(Records drawn from a dataset)
--*--

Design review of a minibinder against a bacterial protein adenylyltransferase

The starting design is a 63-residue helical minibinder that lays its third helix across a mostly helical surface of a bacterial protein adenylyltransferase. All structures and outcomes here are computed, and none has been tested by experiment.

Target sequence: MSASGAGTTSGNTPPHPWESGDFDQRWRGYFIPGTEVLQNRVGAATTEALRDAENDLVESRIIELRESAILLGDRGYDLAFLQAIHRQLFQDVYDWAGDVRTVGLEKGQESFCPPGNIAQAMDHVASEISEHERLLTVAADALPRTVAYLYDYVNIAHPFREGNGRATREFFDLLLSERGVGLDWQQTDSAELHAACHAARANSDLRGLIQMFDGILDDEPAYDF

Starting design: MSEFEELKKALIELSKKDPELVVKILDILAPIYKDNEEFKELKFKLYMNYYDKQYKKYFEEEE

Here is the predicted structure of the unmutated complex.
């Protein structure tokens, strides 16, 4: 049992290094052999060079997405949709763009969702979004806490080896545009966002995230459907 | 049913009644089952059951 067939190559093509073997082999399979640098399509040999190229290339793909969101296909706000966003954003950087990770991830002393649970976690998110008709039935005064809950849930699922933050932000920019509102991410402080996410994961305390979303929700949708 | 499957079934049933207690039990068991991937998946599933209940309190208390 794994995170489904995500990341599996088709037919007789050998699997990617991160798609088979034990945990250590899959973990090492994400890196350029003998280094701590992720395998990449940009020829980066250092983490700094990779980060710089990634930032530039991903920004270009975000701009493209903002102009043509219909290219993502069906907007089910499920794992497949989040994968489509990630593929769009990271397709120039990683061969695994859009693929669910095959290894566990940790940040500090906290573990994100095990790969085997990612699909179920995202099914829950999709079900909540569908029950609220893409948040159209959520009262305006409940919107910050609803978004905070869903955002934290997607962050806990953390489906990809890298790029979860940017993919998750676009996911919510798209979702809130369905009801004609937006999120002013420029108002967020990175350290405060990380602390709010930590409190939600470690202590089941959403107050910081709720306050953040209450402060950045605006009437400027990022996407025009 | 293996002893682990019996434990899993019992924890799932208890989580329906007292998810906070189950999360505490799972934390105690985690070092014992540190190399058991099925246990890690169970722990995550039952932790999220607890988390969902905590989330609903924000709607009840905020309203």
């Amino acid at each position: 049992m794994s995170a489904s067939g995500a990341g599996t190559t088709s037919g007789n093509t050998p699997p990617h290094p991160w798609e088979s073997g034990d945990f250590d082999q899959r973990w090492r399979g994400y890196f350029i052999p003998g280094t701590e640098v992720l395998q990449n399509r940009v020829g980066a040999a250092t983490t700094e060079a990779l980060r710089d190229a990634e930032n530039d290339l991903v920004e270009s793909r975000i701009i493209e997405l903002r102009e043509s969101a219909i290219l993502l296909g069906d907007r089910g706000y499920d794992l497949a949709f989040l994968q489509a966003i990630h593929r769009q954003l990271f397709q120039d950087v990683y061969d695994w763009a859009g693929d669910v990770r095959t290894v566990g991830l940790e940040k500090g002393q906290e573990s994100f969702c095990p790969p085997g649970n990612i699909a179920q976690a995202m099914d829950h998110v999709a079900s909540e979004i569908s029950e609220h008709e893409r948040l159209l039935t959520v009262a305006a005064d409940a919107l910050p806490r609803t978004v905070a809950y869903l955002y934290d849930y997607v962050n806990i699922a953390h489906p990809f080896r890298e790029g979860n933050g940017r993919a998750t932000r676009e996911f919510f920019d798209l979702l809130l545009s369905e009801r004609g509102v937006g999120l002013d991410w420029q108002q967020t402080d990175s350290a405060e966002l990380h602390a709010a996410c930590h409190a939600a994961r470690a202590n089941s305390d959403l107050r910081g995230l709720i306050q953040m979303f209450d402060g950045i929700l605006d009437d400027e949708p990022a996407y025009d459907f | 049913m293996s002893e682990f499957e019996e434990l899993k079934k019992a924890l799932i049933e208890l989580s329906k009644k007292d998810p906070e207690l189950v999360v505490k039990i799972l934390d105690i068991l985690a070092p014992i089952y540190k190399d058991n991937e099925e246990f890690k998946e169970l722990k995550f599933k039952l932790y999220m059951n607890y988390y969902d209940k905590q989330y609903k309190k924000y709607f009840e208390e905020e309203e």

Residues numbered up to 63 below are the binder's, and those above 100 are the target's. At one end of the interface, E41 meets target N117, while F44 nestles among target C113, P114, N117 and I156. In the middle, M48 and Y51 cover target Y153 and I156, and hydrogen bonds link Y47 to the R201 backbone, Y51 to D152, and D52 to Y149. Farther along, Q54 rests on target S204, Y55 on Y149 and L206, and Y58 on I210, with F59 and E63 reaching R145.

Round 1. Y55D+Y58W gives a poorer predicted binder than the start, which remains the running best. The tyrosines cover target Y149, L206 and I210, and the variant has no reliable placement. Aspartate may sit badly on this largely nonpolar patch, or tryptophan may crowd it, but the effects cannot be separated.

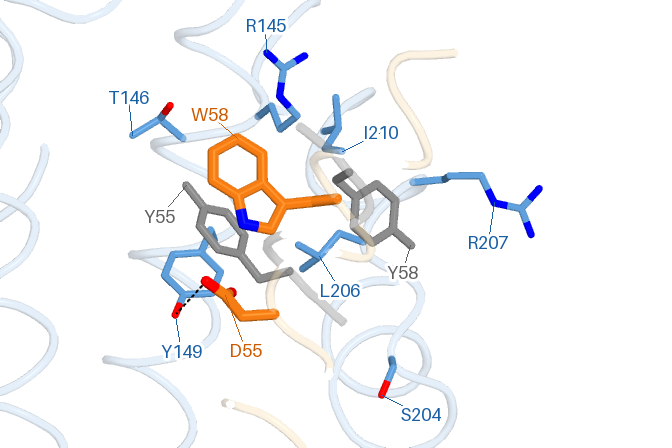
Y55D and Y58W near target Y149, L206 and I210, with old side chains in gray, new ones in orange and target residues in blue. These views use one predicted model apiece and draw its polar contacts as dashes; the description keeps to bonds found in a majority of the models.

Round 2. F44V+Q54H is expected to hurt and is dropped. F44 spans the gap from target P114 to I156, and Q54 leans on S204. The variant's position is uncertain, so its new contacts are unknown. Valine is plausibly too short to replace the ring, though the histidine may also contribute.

--*--

Reproduce each record above by retyping it exactly; omit all images.

| ANSWER TO THIS EXERCISE |
Design review of a minibinder against a bacterial protein adenylyltransferase

The starting design is a 63-residue helical minibinder that lays its third helix across a mostly helical surface of a bacterial protein adenylyltransferase. All structures and outcomes here are computed, and none has been tested by experiment.

Target sequence: MSASGAGTTSGNTPPHPWESGDFDQRWRGYFIPGTEVLQNRVGAATTEALRDAENDLVESRIIELRESAILLGDRGYDLAFLQAIHRQLFQDVYDWAGDVRTVGLEKGQESFCPPGNIAQAMDHVASEISEHERLLTVAADALPRTVAYLYDYVNIAHPFREGNGRATREFFDLLLSERGVGLDWQQTDSAELHAACHAARANSDLRGLIQMFDGILDDEPAYDF

Starting design: MSEFEELKKALIELSKKDPELVVKILDILAPIYKDNEEFKELKFKLYMNYYDKQYKKYFEEEE

Here is the predicted structure of the unmutated complex.
């Protein structure tokens, strides 16, 4: 049992290094052999060079997405949709763009969702979004806490080896545009966002995230459907 | 049913009644089952059951 067939190559093509073997082999399979640098399509040999190229290339793909969101296909706000966003954003950087990770991830002393649970976690998110008709039935005064809950849930699922933050932000920019509102991410402080996410994961305390979303929700949708 | 499957079934049933207690039990068991991937998946599933209940309190208390 794994995170489904995500990341599996088709037919007789050998699997990617991160798609088979034990945990250590899959973990090492994400890196350029003998280094701590992720395998990449940009020829980066250092983490700094990779980060710089990634930032530039991903920004270009975000701009493209903002102009043509219909290219993502069906907007089910499920794992497949989040994968489509990630593929769009990271397709120039990683061969695994859009693929669910095959290894566990940790940040500090906290573990994100095990790969085997990612699909179920995202099914829950999709079900909540569908029950609220893409948040159209959520009262305006409940919107910050609803978004905070869903955002934290997607962050806990953390489906990809890298790029979860940017993919998750676009996911919510798209979702809130369905009801004609937006999120002013420029108002967020990175350290405060990380602390709010930590409190939600470690202590089941959403107050910081709720306050953040209450402060950045605006009437400027990022996407025009 | 293996002893682990019996434990899993019992924890799932208890989580329906007292998810906070189950999360505490799972934390105690985690070092014992540190190399058991099925246990890690169970722990995550039952932790999220607890988390969902905590989330609903924000709607009840905020309203």
């Amino acid at each position: 049992m794994s995170a489904s067939g995500a990341g599996t190559t088709s037919g007789n093509t050998p699997p990617h290094p991160w798609e088979s073997g034990d945990f250590d082999q899959r973990w090492r399979g994400y890196f350029i052999p003998g280094t701590e640098v992720l395998q990449n399509r940009v020829g980066a040999a250092t983490t700094e060079a990779l980060r710089d190229a990634e930032n530039d290339l991903v920004e270009s793909r975000i701009i493209e997405l903002r102009e043509s969101a219909i290219l993502l296909g069906d907007r089910g706000y499920d794992l497949a949709f989040l994968q489509a966003i990630h593929r769009q954003l990271f397709q120039d950087v990683y061969d695994w763009a859009g693929d669910v990770r095959t290894v566990g991830l940790e940040k500090g002393q906290e573990s994100f969702c095990p790969p085997g649970n990612i699909a179920q976690a995202m099914d829950h998110v999709a079900s909540e979004i569908s029950e609220h008709e893409r948040l159209l039935t959520v009262a305006a005064d409940a919107l910050p806490r609803t978004v905070a809950y869903l955002y934290d849930y997607v962050n806990i699922a953390h489906p990809f080896r890298e790029g979860n933050g940017r993919a998750t932000r676009e996911f919510f920019d798209l979702l809130l545009s369905e009801r004609g509102v937006g999120l002013d991410w420029q108002q967020t402080d990175s350290a405060e966002l990380h602390a709010a996410c930590h409190a939600a994961r470690a202590n089941s305390d959403l107050r910081g995230l709720i306050q953040m979303f209450d402060g950045i929700l605006d009437d400027e949708p990022a996407y025009d459907f | 049913m293996s002893e682990f499957e019996e434990l899993k079934k019992a924890l799932i049933e208890l989580s329906k009644k007292d998810p906070e207690l189950v999360v505490k039990i799972l934390d105690i068991l985690a070092p014992i089952y540190k190399d058991n991937e099925e246990f890690k998946e169970l722990k995550f599933k039952l932790y999220m059951n607890y988390y969902d209940k905590q989330y609903k309190k924000y709607f009840e208390e905020e309203e």

Residues numbered up to 63 below are the binder's, and those above 100 are the target's. At one end of the interface, E41 meets target N117, while F44 nestles among target C113, P114, N117 and I156. In the middle, M48 and Y51 cover target Y153 and I156, and hydrogen bonds link Y47 to the R201 backbone, Y51 to D152, and D52 to Y149. Farther along, Q54 rests on target S204, Y55 on Y149 and L206, and Y58 on I210, with F59 and E63 reaching R145.

Round 1. Y55D+Y58W gives a poorer predicted binder than the start, which remains the running best. The tyrosines cover target Y149, L206 and I210, and the variant has no reliable placement. Aspartate may sit badly on this largely nonpolar patch, or tryptophan may crowd it, but the effects cannot be separated.

Y55D and Y58W near target Y149, L206 and I210, with old side chains in gray, new ones in orange and target residues in blue. These views use one predicted model apiece and draw its polar contacts as dashes; the description keeps to bonds found in a majority of the models.

Round 2. F44V+Q54H is expected to hurt and is dropped. F44 spans the gap from target P114 to I156, and Q54 leans on S204. The variant's position is uncertain, so its new contacts are unknown. Valine is plausibly too short to replace the ring, though the histidine may also contribute.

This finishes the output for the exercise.